The first female was called to the Bar in 1922, only 90 years ago and the number of women practicing in the last two decades has significantly increased. Women are conquering the legal profession, but there is evidence, there has been far less success in the financial world. This is particularly so, when considering the issue of maternity leave. Barristers seeking barrister mortgages are treated like any other self-employed person, but whilst the impact of maternity leave on all women looking for mortgages is significant, the impact on a Barrister can be hugely problematic.
Chambers are now required to have both pregnancy and maternity policies safeguarding women barristers and the Bar Council have been at the forefront of these changes, for over 20 years. The policies are regularly revised and require Chambers to offer rent free periods, now up to 6 months to reflect the maternity period norm existent in the employed world. However, despite these moves, there remains many practical difficulties experienced by female Barristers such as their availability for trials listed post birth, rebuilding their practice and solicitors relationships on return to work and the simple period of absence from self-employed advocacy practice, resulting in not earning or receiving pay. These become significant factors when assessing affordability of a Barrister taking or on maternity leave, making standard lending decisions, highly subjective and at times problematic.

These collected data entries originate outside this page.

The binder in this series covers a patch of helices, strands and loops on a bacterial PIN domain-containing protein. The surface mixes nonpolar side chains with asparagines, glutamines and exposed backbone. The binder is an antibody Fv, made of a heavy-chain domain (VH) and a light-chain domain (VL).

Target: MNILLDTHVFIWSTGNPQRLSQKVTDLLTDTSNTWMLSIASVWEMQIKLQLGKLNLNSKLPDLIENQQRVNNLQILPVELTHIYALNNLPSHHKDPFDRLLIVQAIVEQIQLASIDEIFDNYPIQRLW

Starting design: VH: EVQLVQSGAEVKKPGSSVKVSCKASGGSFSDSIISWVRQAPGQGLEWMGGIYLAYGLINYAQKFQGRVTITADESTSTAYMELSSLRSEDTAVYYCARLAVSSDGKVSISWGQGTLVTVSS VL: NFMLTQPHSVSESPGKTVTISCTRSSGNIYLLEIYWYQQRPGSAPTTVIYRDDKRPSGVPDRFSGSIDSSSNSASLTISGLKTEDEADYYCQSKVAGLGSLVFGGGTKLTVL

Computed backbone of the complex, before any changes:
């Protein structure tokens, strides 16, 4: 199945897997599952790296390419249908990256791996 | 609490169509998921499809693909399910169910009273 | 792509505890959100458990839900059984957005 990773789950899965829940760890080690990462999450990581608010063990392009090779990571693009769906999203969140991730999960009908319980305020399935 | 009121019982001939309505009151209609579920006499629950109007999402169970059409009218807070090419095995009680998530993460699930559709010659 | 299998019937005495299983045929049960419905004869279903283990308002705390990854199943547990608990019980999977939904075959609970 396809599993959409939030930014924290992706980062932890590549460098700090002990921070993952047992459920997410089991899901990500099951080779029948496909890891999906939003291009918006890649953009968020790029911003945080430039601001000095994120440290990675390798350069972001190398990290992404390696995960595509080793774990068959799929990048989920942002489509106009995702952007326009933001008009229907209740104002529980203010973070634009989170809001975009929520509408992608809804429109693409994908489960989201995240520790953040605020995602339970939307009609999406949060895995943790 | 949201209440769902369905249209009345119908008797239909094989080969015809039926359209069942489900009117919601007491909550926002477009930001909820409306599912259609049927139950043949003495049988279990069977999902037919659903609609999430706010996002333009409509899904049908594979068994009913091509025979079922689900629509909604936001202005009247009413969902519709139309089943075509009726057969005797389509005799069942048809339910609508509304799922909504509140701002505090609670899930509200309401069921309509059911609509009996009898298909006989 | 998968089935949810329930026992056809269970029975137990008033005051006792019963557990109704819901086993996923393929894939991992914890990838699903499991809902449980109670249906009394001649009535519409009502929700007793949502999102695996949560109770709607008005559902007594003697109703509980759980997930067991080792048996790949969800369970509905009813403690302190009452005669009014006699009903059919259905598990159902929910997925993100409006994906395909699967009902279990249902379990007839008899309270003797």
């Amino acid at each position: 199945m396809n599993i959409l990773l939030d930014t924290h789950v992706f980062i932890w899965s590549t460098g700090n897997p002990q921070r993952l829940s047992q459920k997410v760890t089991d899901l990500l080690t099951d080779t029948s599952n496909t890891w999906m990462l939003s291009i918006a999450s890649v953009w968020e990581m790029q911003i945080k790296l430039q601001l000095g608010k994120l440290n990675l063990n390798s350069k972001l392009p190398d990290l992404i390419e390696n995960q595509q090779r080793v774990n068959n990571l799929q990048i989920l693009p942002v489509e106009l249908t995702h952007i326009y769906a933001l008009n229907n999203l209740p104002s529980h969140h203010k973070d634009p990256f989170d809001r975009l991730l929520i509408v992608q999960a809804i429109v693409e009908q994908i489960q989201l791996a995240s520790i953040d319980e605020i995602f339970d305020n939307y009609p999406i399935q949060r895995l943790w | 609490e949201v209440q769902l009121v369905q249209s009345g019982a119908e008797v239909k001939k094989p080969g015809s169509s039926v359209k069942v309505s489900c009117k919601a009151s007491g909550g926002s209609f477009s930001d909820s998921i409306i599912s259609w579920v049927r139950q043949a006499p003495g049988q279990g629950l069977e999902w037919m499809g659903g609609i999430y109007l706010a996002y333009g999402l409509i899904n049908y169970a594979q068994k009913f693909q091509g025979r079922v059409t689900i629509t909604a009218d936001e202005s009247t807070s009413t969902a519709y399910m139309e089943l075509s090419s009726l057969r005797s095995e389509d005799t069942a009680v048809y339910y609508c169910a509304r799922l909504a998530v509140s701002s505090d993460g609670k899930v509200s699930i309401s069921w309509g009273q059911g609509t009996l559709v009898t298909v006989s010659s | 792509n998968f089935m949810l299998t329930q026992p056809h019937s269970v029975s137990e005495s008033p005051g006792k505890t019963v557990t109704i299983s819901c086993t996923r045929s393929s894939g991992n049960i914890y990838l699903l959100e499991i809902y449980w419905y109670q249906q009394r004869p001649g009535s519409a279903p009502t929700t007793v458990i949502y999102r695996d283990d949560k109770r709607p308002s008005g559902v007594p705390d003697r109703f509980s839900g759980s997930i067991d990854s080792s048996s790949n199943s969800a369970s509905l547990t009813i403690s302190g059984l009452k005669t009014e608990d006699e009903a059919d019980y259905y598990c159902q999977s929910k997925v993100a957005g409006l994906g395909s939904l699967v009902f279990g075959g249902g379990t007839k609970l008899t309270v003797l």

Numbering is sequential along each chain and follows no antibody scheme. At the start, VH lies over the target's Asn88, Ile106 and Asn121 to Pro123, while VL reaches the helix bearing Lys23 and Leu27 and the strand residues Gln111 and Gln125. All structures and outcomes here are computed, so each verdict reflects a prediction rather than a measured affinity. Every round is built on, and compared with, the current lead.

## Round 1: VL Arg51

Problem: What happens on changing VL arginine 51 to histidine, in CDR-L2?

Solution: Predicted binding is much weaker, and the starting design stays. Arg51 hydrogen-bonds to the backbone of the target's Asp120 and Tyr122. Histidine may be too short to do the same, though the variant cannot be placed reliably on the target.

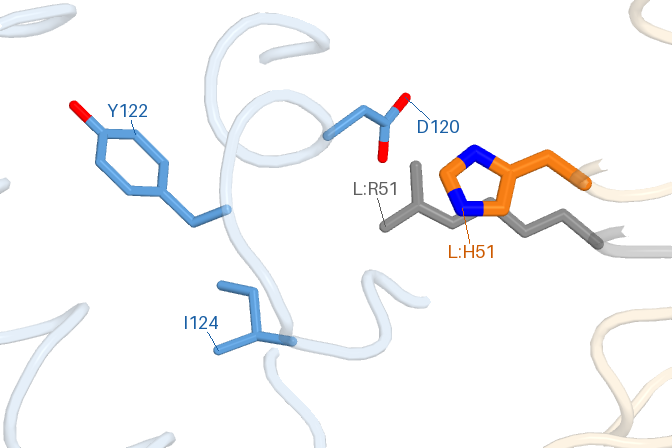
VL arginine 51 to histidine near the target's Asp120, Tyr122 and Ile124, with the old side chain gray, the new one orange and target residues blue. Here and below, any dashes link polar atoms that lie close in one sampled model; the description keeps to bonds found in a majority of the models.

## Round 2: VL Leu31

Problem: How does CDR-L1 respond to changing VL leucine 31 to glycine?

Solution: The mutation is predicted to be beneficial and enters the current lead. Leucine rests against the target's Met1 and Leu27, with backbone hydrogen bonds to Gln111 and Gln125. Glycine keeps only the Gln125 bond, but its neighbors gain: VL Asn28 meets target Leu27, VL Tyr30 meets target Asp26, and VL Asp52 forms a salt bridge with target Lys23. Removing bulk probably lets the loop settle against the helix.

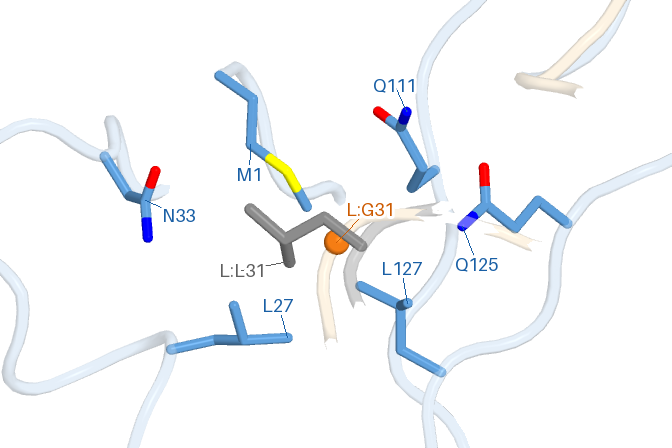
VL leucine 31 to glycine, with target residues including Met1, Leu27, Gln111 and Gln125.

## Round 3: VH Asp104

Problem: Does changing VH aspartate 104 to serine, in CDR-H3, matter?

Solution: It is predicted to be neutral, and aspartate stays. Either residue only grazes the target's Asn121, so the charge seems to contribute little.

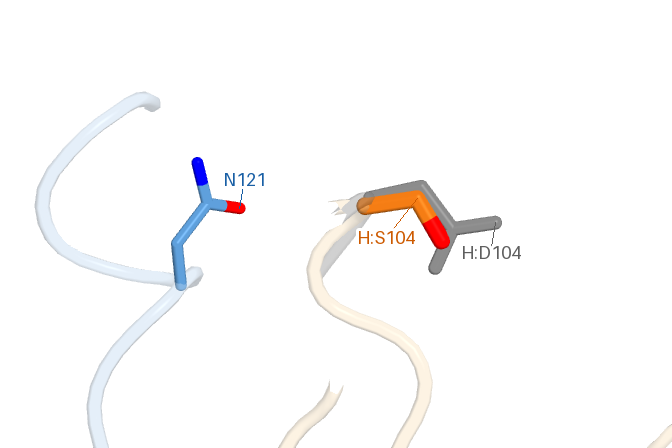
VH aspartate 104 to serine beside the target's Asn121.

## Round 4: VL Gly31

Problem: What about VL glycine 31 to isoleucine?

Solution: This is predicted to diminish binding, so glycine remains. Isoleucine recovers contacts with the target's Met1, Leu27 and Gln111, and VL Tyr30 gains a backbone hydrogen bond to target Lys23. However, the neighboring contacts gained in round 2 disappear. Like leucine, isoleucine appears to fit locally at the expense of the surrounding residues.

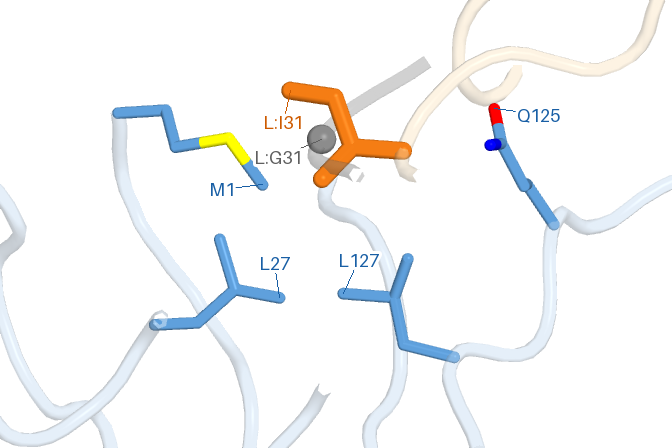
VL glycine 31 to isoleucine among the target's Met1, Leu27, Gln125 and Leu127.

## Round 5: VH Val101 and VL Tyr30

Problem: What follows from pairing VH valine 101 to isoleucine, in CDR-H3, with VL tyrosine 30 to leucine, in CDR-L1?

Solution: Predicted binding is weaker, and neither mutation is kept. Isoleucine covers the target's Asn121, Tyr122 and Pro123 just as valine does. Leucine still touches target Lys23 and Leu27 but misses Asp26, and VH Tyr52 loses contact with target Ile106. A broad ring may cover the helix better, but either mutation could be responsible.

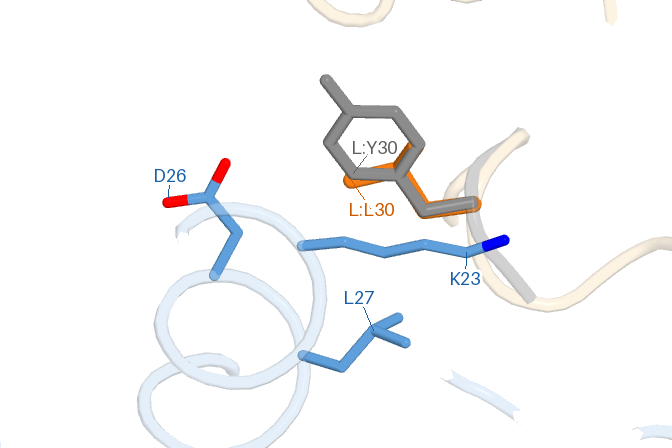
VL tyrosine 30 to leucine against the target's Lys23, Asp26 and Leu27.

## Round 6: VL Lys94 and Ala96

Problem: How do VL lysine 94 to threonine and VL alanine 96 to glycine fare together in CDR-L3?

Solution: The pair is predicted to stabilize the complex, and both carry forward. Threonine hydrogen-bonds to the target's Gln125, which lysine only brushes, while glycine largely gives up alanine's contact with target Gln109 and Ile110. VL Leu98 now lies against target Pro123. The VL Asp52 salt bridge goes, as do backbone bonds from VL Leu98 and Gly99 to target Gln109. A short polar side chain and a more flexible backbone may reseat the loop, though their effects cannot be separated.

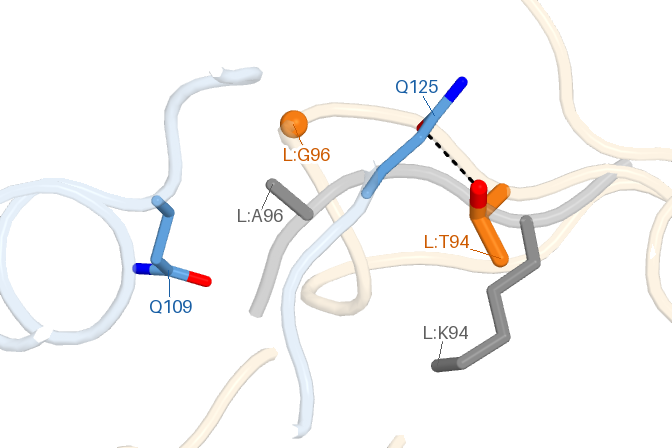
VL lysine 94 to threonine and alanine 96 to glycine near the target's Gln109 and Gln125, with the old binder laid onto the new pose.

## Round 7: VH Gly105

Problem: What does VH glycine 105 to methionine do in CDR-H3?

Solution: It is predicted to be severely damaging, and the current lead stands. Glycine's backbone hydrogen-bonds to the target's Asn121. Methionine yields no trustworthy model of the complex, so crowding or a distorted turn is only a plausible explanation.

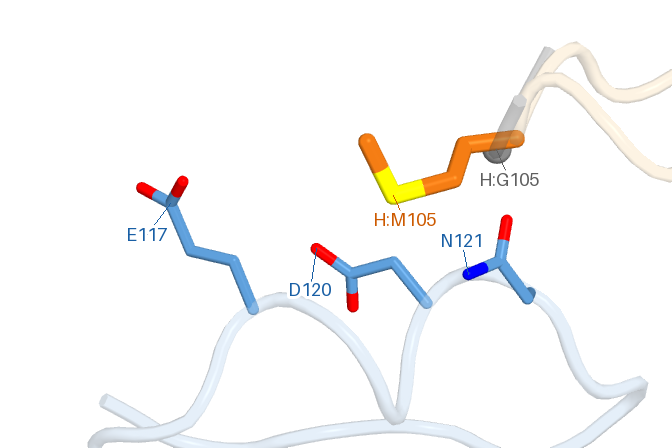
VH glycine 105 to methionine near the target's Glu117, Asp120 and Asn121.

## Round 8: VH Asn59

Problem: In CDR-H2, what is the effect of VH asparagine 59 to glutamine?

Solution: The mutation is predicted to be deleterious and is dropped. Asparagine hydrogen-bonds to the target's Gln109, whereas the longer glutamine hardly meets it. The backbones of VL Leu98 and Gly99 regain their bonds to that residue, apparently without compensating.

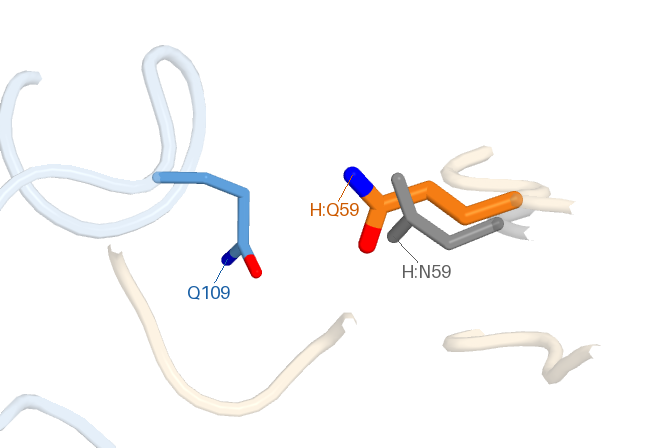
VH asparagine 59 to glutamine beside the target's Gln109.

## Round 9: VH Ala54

It has to be accepted that the Bar is one of few professions where business leverage is not facilitated. A self-employed accountant can employ other accountants in their absence to continue the practice as can solicitors, dentists, doctors and vets. If a Barrister is unavailable for work, she is unavailable for work, she can neither sell or locum her cases or client base and whilst on maternity leave, no advocacy income from the client base can be generated. Every day on maternity leave is a day unemployed to today’s advocate. There are no insurance protection policies to provide an income safety net and few Barristers Chambers provide cash lump sums to enable Barristers to get through this period.
As lenders move away from assessing credit decisions using basic income multipliers and move to the assessment of overall affordability, maternity leave for a Barrister can be a detrimental factor. Banks are duty bound to treat all applicants fairly, but the knowledge of a Barrister taking 6-12 months maternity leave, with no planned income replacement, has to be a proper consideration for any lender undertaking responsible lending.

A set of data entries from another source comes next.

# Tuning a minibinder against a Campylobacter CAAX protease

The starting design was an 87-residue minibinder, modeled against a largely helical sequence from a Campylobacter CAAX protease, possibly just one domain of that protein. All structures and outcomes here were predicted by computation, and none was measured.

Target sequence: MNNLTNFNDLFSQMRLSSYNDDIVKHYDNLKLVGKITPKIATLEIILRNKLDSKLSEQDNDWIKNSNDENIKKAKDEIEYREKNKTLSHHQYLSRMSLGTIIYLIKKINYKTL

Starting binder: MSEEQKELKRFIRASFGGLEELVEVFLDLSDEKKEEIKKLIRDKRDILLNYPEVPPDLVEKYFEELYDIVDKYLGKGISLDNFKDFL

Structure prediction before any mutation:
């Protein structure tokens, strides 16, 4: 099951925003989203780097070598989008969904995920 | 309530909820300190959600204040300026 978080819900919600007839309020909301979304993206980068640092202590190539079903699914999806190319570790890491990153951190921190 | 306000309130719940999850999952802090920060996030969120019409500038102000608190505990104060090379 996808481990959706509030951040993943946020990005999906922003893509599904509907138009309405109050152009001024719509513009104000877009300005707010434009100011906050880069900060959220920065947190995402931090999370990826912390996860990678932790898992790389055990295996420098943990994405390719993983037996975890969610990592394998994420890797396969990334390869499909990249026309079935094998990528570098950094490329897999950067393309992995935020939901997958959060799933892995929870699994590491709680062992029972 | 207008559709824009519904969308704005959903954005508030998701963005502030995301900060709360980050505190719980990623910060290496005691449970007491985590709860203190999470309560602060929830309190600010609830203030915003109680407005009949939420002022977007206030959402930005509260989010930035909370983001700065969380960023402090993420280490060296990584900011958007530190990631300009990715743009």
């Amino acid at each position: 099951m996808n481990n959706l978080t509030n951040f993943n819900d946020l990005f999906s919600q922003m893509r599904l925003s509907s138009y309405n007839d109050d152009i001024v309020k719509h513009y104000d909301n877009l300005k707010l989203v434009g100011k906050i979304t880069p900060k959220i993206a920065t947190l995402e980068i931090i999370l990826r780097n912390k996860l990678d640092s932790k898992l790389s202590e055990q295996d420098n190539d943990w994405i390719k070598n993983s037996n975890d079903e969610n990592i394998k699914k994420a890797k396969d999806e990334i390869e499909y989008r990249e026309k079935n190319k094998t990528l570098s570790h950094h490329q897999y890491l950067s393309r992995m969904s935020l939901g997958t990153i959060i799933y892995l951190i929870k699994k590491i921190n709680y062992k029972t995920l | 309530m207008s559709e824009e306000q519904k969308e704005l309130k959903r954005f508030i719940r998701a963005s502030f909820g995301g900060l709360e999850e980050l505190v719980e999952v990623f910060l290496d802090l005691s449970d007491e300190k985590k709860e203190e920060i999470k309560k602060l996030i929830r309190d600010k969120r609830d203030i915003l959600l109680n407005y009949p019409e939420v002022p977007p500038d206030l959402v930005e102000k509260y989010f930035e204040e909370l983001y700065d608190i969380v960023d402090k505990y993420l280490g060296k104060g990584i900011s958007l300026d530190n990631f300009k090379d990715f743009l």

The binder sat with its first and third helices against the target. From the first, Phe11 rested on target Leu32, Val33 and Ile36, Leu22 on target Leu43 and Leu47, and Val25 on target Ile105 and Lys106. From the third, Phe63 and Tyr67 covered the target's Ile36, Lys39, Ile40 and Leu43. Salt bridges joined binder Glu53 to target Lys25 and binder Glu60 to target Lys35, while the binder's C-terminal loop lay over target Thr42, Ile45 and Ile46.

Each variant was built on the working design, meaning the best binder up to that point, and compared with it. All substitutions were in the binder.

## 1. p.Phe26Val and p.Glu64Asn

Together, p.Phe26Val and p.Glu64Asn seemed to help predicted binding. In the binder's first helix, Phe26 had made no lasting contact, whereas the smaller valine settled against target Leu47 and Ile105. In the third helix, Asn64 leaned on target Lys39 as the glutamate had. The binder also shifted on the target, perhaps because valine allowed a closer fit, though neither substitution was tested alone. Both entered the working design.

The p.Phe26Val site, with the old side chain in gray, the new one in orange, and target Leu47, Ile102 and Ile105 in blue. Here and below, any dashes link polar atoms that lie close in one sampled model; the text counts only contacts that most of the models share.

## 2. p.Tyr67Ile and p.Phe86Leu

The historical build-up of an aged debt may mitigate income during this period, but those without an aged debt or modest aged debt, effectively are reliant upon their partner’s income or ultimately state assistance through benefits.
The concern over the treatment of maternity leave for all women has led to proposed rule changes by the Financial Conduct Authority who have highlighted pregnancy and maternity leave as “a potential for concern.” There is also an array of sex discrimination legislation and the Equality Act which should prevent adverse treatment but such protection, has to be dove tailed with a lenders fundamental consideration of whether any mortgage contract will remain affordable and this clearly poses some dilemma.
The issue of affordability during the maternity period due to a reliance on self-employed income seems only one factor. This is also coupled with a concern that returning Barristers may choose more flexible work practices. The Bar, with the assistance of supportive clerks can well facilitate this. However, whilst the profession, is well suited to such arrangements, the impact of motherhood can have a significant impact on mortgage affordability as both time off to have the baby coupled with a potentially flexible return to practice and resulting impact on earnings, serves to raise the anxiety of even the most hardened of underwriters. The financial effect of maternity leave on a Barrister’s practice has never been fully researched but anecdotal evidence from female Barristers indicates that maternity does have an impact.
The Bar has worked hard with Chambers to mitigate discrimination, but whilst inroads have been made within the profession, the next battle may need to be with Bank underwriters within the financial world.